While EMDR primarily focuses on reprocessing memories tied to trauma, DBR goes deeper into the brain’s subconscious layers. The goal of DBR is to access and work with deeply embedded, often non-verbal memories and emotional responses stored in the brain stem and limbic system.

DBR focuses on reorienting brain structures that have become maladaptive due to trauma. In particular, it aims to help patients reconnect to their core self, free from overwhelm of fragmented parts of the psyche. Having a parts therapy like Resource Therapy is essential also. This process is particularly relevant for individuals who experience dissociation, complex PTSD, or trauma from early childhood, where preverbal and deeply ingrained responses are harder to access and process through traditional therapeutic methods.
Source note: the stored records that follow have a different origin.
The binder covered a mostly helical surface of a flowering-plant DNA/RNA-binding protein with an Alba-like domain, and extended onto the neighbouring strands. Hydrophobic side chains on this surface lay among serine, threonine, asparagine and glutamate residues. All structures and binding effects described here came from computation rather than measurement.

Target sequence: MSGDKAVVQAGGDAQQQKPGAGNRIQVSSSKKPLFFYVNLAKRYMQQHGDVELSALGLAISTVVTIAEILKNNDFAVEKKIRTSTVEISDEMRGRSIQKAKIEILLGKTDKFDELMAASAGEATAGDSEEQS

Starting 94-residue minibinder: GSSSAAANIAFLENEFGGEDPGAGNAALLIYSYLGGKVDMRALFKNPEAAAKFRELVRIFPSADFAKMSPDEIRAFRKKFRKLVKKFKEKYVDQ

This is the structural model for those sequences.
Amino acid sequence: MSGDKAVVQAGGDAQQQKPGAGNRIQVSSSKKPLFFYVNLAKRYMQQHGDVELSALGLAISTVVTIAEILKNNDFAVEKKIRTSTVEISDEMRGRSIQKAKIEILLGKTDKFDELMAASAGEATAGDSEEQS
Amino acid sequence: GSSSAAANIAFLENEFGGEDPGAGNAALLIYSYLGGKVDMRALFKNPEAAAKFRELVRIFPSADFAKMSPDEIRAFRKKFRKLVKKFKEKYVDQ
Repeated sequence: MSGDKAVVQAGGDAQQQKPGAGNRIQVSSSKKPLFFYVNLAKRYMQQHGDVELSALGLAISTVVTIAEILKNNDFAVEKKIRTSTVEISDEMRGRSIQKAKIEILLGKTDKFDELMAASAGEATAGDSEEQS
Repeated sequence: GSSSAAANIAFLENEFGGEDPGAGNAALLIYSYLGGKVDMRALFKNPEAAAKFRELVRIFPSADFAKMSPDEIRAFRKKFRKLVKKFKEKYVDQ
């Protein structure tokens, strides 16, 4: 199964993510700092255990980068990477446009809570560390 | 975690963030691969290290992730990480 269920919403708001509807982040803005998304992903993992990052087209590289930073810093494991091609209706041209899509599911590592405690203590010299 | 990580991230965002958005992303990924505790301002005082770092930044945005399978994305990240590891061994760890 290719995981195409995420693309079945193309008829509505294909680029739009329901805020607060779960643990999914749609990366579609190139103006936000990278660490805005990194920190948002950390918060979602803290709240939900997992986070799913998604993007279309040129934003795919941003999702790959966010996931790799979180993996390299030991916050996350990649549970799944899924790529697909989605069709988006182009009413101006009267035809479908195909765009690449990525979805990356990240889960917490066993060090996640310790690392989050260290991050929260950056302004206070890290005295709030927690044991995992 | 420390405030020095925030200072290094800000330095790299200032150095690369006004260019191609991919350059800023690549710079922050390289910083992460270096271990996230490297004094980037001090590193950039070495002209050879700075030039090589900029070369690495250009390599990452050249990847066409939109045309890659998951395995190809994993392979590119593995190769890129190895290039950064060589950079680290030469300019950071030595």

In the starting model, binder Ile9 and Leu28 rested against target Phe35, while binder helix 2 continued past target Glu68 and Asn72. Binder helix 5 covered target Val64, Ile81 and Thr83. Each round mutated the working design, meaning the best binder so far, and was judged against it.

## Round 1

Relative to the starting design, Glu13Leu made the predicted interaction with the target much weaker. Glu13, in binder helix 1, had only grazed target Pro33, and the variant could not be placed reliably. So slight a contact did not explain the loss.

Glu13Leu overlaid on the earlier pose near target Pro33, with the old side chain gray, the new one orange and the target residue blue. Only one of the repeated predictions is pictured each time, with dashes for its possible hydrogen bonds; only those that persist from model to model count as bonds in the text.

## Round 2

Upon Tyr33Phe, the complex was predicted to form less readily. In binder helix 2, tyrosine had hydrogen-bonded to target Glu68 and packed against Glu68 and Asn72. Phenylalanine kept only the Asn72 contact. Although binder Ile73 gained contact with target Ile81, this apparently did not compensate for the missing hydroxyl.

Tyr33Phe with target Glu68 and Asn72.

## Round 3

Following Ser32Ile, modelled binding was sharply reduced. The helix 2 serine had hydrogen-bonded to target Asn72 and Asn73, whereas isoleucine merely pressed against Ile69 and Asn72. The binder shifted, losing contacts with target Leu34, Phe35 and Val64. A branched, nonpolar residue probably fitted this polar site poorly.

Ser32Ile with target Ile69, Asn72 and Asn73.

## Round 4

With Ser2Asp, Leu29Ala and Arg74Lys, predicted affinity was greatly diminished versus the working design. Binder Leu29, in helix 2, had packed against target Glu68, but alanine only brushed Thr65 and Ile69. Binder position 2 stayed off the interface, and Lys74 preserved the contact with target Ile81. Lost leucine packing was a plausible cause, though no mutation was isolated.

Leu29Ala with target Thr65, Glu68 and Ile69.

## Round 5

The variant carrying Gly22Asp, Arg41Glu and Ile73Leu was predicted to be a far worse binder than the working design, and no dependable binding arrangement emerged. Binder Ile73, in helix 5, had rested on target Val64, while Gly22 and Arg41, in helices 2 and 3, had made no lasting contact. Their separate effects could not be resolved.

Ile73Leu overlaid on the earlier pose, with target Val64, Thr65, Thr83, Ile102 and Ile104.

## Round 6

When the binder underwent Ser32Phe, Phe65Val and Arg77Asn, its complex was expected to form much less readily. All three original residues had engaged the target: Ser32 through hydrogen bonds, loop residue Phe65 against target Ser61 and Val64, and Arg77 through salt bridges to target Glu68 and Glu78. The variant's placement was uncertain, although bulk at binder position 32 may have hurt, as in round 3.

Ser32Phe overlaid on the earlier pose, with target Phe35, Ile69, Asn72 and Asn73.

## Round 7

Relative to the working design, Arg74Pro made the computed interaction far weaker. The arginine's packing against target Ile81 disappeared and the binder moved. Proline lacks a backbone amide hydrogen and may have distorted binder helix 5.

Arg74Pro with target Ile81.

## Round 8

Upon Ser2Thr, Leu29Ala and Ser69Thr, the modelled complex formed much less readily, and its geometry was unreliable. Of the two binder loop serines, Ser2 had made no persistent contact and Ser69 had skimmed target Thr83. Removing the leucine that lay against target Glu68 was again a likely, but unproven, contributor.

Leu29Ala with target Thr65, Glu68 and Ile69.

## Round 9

The Role of the Brain in Trauma: The Shock Comes First

Trauma responses are not just emotional or cognitive; they are fundamentally brain-based. Before a person becomes consciously aware of a feeling or thought, the brain registers the shock of a traumatic event. This shock activates survival mechanisms deep within the brain, particularly in the brain stem and limbic system, long before any conscious processing occurs. This means that trauma is experienced initially as a biological response, hardwired for survival, which often leads to fight, flight, freeze, or fawn reactions. The brain’s immediate response to threat is so rapid that it bypasses rational thinking and emotional awareness.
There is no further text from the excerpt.